笑够了,钱亦文说道:“从咱们的老员工里找出些会扒炕抹墙的,简单点先对付几间宿舍,让大伙儿先住着吧。”
英子说道:“也别整太简陋了……”
钱亦文笑道:“董总,要求越来越高了哈!”
一旁的刘景升说道:“董经理,能不露天就行了,这些伐木工人,你知道都住什么地方吗?”

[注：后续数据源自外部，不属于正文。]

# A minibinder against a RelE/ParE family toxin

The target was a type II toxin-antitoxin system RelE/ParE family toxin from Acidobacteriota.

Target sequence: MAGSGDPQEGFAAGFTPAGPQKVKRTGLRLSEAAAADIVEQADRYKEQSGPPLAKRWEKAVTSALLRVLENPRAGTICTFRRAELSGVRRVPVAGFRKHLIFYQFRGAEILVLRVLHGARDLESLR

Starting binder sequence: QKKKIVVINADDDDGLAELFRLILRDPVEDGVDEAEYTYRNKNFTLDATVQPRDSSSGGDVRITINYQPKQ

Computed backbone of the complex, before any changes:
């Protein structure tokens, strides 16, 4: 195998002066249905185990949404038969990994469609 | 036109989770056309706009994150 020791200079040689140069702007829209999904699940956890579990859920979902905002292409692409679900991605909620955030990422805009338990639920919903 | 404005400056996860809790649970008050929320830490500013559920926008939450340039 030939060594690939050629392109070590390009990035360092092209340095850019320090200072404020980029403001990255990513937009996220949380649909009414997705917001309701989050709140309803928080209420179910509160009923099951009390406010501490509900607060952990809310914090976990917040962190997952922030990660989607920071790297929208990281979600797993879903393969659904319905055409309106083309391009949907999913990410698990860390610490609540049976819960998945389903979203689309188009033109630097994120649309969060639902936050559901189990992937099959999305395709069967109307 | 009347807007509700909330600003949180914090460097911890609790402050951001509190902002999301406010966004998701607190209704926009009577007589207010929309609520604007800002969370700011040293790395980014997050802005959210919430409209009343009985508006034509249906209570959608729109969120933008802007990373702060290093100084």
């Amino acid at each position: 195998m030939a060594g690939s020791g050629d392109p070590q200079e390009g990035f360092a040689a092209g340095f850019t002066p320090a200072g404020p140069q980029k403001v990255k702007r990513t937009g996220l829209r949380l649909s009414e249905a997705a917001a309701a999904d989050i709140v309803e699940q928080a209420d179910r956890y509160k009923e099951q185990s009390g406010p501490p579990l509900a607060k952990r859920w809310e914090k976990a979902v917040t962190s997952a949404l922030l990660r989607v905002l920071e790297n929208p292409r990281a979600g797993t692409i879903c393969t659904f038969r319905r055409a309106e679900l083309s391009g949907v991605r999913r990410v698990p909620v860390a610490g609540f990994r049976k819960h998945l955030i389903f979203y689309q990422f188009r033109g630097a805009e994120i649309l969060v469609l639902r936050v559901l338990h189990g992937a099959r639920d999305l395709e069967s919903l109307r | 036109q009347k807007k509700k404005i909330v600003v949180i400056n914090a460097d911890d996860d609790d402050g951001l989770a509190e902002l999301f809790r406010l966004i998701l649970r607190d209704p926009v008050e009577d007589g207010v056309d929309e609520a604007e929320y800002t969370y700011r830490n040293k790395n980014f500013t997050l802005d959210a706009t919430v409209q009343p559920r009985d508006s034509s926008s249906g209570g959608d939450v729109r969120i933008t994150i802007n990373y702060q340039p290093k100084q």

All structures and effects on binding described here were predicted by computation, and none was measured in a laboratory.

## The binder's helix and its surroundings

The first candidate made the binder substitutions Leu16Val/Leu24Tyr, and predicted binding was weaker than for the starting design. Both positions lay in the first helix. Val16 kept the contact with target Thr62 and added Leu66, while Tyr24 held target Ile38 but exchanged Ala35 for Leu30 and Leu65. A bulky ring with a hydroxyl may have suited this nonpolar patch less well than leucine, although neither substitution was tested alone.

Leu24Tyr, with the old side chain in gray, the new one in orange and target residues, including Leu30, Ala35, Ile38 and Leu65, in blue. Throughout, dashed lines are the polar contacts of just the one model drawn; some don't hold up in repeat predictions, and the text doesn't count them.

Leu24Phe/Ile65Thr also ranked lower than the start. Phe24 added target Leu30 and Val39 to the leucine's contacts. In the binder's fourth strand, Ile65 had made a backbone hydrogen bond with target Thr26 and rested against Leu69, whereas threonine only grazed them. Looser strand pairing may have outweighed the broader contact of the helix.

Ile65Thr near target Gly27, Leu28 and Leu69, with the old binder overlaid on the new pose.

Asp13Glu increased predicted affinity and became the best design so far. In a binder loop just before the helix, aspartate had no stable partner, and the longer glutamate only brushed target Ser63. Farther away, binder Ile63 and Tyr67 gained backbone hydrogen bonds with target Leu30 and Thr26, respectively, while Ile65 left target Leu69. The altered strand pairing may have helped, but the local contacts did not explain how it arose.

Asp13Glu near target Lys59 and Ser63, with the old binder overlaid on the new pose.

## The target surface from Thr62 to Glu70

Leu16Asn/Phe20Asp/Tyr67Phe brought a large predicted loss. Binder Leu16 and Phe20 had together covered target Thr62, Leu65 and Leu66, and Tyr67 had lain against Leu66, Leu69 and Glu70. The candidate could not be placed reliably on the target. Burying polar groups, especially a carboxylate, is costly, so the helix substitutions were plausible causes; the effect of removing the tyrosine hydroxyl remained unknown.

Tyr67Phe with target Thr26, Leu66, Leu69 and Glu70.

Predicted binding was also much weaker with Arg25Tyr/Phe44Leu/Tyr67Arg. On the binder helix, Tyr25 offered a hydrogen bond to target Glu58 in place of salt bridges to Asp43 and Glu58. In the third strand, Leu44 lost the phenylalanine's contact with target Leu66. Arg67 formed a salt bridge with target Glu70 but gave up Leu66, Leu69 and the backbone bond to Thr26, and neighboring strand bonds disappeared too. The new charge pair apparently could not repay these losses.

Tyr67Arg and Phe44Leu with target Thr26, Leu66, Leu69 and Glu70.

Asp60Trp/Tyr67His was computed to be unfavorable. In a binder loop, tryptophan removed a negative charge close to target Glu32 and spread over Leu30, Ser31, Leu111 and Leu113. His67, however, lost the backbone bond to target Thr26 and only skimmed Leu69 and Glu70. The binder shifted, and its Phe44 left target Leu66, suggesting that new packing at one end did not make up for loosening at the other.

英子疑惑看向刘景升,嘀咕了一句:“再怎么差,总得有四面墙、一个顶吧?”
刘景升说道:“就几根木头,支起一块苫布……往上看能看着星星,身子底下有时候还淌水呢!”
你听听,这是后世多少人求之不得的生活?
多有意境!
伐木工人的暂居地,图片是2010年的,可想而知,80年代会怎样……
正说着话,老周媳妇儿抱了两捆草回来了。
进了院,朝着这边笑了笑,坐在草堆上喘起了粗气。
“媳妇儿,我让你买的药,你带来了吗?”
英子点了点头,走向了老周媳妇儿。
英子递过了五盒药:“嫂子,给你拿了几盒咱们自己出的保肝药。
“你吃那些西药都对肝有伤害,得吃点这个。
“不然治一经损一经,就得不偿失了。”
老周媳妇儿慌忙站了起来,接了过药:“这……这多少钱呐?
“我可不能让你们花钱。”
英子笑道:“没上市呢,还没定价呢,不用给了。
“身体不好,干活儿得悠着点儿,可千万别累着。”
老周媳妇儿抹了把汗:“累不着,他也不让我多拿,一回就两捆。”
接着,举了举手里的药:“要不……从下月工资里扣吧……”
钱亦文说道:“以后再说吧。
“等我从南方回来的,带你去找个好大夫,把这病给你治去根儿了。”
老周媳妇儿一激动,猛咳了几声。
慌忙掏出手绢,转过身去,捂着嘴抹了一把。
把手绢反复折叠后,揣进了兜儿里。
回过头,钱亦文扫了一眼,周嫂子的嘴角上,一丝血迹分外乍眼……
钱亦文皱皱眉头,结核性胸膜炎,活动期……
回头问英子:“媳妇儿,你让田中幸子给买的哪天的机票?”
“后天……”英子问道,“怎么了?”
钱亦文指了指端着肩膀往地里走的周嫂子:“她这病,很严重……
“我想明天带她去趟龙江。”
英子点了点头:“嗯,我看她一句话都得分好几截说……”
钱亦文笑道:“行啊!望闻问切你这都会两样了……
“刚才你说‘治一经损一经’的时候,我就奇怪。
“你怎么还懂医术呢?”
英子白了他一眼:“我懂什么医术,我爸老念叨的话,他戏文里的词儿。
“就剩明天一天了,还得收拾收拾东西,来得及吗?”
钱亦文一边朝着周师傅走去,一边说道:“你在家收拾东西,我去龙江,两不耽误。
“不然,我也想去好好感谢一下祖教授。”
感谢,是一定要的。
但更重要的,他总觉得老教授似乎还有话没说一样,不去一趟不对。